我说:“骗你的,一直在你门外,不然哪能这么快。”
她气坏了,要关门,说:“真是对你无语。”
我挡住门说:“我去换泳裤,你也换了,我们在沙滩集合。”
她说:“不去。”
我说:“你要不去,我今晚就在沙滩睡觉,不信你看看。”
我快速换好泳裤,光着膀子穿着就下去了,酒店的泳池里还有几个人在游,蓝色的灯光照着水面,十分漂亮,一对小情侣正在那调情,男的教女孩子游泳。已经十点多了,沙滩上也没有灯光,只能借着酒店的光线能看清一点点,远处的海一片漆黑,偶尔会有艘渔船经过,沙滩上已经没什么人了,我坐在躺椅上点了根烟,看着远处小岛上的点点灯光,听着海浪声。
不一会儿敖梓童披着浴袍站在我身边,下面是中裤,上面穿着背心,什么颜色已经看不清,我说:“脱了啊!”
她说:“你先下去。”
我下去试了试水,不冰,但是有点凉,我倒是没问题,不知道敖梓童行不行,她也脱了浴袍走过来,我说:“你试试凉不凉,不行就不游了。”
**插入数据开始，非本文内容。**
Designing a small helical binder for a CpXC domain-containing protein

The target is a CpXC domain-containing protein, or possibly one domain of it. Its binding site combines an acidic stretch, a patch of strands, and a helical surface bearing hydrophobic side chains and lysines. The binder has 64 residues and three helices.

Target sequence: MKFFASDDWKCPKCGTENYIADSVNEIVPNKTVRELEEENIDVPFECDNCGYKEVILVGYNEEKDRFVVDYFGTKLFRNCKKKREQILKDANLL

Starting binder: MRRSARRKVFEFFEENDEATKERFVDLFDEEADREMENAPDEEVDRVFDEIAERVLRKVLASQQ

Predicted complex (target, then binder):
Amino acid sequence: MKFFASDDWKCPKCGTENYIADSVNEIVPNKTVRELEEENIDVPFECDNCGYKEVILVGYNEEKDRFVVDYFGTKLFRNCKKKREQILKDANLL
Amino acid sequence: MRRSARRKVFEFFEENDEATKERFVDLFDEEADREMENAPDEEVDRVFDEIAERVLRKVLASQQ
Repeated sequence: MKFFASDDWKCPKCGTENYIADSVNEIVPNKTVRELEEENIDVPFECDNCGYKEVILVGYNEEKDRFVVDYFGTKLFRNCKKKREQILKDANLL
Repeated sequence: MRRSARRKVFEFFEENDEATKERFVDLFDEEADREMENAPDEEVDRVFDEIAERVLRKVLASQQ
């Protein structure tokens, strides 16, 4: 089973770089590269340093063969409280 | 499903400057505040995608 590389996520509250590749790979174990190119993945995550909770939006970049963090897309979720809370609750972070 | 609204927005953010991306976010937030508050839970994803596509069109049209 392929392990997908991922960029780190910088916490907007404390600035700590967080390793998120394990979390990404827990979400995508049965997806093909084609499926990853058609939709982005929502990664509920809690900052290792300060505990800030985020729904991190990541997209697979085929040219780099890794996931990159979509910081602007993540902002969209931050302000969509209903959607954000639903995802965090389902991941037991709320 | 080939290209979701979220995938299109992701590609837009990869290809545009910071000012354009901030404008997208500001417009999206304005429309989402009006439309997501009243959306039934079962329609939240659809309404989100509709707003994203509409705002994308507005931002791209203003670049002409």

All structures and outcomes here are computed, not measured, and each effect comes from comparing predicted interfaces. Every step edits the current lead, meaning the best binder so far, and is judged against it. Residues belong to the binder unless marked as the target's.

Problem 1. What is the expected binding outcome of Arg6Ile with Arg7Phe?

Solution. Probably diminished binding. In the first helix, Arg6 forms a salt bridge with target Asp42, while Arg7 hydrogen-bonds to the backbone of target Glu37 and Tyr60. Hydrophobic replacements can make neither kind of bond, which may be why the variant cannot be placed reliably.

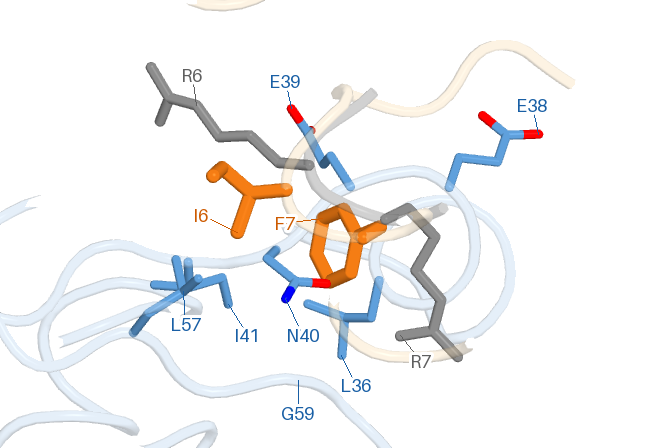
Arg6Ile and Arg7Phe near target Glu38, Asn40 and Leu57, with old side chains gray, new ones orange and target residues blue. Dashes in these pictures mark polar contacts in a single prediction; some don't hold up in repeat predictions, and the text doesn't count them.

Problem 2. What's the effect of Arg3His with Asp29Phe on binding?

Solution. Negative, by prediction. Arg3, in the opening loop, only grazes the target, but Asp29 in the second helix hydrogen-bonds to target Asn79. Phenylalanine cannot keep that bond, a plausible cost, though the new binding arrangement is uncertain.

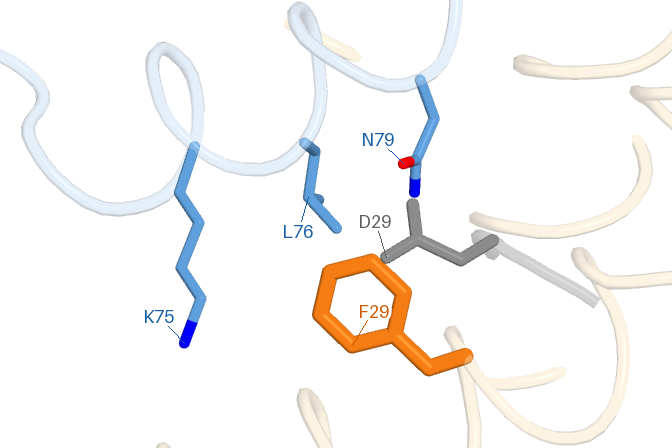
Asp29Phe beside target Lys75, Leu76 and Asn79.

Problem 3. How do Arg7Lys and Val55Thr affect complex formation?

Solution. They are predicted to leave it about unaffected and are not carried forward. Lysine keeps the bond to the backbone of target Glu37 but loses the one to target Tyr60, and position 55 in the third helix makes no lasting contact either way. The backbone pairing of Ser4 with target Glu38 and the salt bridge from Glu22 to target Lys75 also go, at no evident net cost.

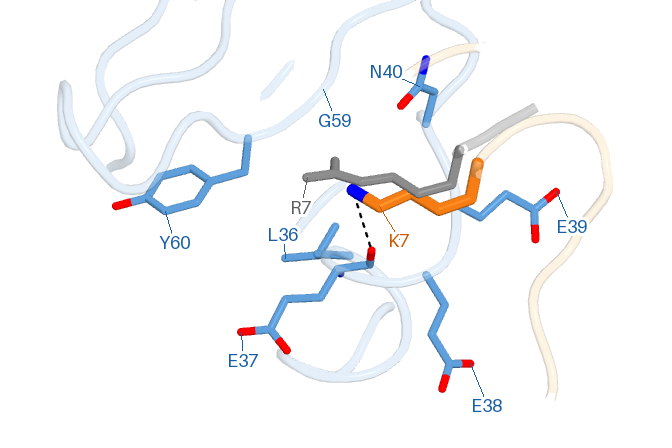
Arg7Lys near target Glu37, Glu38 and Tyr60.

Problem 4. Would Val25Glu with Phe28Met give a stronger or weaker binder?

她试了下说:“有点,游一会儿吧,你不是说要教我游泳吗?”
我说:“好的,下来。”
她走过来,我牵着她的手往深处走一点,到胸部的时候,我说差不多了,我问她:“你一点儿都不会吗?”
她摇摇头,我说:“那先学狗刨式。”
说完我刨了几下,她摇摇头说:“太丑了,我至少也是美人鱼,怎么的也得蛙式。”
我说:“蛙个屁啊,你先别沉下去才行。”
她说:“不行,必须得蛙。”
我蛙了几下,跟她讲解一下动作,她摇摇头说:“有点丑。”
我说:“你哪来那么多废话,快试试,蛙一个给我看看。”
她便试了试,还没蛙第二下,一个海浪打过来她就呛水了,她皱着眉头说:“咸死了。”还不停咳,我凑过去说:“我帮你稀释下吧。”说完就要亲她,她用手推开我,边咳边说:“谁教你的啊,你根本不会游。”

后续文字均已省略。